[Start of Attachment]

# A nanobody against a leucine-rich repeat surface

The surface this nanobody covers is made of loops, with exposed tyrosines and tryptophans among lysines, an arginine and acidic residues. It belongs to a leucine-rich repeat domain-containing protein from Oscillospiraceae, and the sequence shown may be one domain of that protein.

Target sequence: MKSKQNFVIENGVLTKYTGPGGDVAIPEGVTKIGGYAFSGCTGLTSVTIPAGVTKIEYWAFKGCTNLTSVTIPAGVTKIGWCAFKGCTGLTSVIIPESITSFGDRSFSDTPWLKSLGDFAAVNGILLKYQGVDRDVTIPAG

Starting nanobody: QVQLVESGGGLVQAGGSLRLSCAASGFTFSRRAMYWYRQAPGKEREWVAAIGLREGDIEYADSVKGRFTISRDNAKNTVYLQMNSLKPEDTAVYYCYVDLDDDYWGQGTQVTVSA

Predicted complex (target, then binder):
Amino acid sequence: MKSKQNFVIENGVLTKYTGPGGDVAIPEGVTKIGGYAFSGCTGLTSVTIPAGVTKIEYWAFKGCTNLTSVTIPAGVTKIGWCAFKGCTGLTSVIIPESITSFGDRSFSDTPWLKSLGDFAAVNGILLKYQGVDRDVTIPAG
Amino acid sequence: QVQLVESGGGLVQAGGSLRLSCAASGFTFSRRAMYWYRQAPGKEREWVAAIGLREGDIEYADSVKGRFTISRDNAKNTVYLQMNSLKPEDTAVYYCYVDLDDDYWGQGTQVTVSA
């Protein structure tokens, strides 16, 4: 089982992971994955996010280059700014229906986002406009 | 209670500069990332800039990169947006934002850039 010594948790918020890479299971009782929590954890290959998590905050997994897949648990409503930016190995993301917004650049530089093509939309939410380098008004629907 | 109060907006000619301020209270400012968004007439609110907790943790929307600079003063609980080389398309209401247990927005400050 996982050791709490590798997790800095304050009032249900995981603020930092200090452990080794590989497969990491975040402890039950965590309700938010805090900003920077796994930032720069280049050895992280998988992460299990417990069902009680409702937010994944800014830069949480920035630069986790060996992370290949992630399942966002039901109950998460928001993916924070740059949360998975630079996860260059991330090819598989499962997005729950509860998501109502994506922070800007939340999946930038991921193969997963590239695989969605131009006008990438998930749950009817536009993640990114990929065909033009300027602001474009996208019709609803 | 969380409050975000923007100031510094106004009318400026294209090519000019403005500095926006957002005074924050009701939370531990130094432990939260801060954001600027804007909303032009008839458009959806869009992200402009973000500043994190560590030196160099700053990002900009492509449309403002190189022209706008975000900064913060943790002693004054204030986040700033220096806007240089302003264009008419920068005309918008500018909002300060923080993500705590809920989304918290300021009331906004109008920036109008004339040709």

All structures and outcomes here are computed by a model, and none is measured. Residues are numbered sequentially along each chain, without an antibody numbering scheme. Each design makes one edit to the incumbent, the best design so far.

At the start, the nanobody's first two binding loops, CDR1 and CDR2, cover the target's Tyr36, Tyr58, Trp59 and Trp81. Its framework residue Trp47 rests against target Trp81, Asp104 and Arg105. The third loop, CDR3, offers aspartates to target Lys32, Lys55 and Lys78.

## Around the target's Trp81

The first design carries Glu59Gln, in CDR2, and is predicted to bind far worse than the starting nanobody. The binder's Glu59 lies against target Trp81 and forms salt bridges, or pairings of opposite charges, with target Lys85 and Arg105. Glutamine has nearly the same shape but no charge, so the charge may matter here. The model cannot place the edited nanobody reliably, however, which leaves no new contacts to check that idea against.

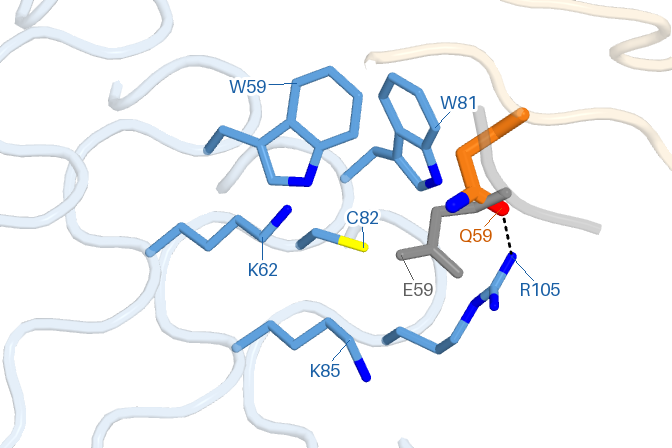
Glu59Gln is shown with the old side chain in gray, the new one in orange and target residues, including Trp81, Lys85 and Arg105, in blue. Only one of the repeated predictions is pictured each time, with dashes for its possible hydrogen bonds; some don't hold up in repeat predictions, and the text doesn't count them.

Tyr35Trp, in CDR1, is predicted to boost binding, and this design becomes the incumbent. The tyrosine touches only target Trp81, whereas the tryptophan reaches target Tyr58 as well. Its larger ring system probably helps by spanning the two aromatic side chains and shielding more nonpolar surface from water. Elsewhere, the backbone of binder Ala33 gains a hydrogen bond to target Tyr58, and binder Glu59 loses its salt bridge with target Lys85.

[End of Attachment]

Please find, in the entries above, every line where "QVQLVESGGGLVQAGGSLRLSCAASGFTFSRRAMYWYRQAPGKEREWVAAIGLREGDIEYADSVKGRFTISRDNAKNTVYLQMNSLKPEDTAVYYCYVDLDDDYWGQGTQVTVSA" occurs, and copy it.

**RESULT FOR THIS EXERCISE:**
Starting nanobody: QVQLVESGGGLVQAGGSLRLSCAASGFTFSRRAMYWYRQAPGKEREWVAAIGLREGDIEYADSVKGRFTISRDNAKNTVYLQMNSLKPEDTAVYYCYVDLDDDYWGQGTQVTVSA
Amino acid sequence: QVQLVESGGGLVQAGGSLRLSCAASGFTFSRRAMYWYRQAPGKEREWVAAIGLREGDIEYADSVKGRFTISRDNAKNTVYLQMNSLKPEDTAVYYCYVDLDDDYWGQGTQVTVSA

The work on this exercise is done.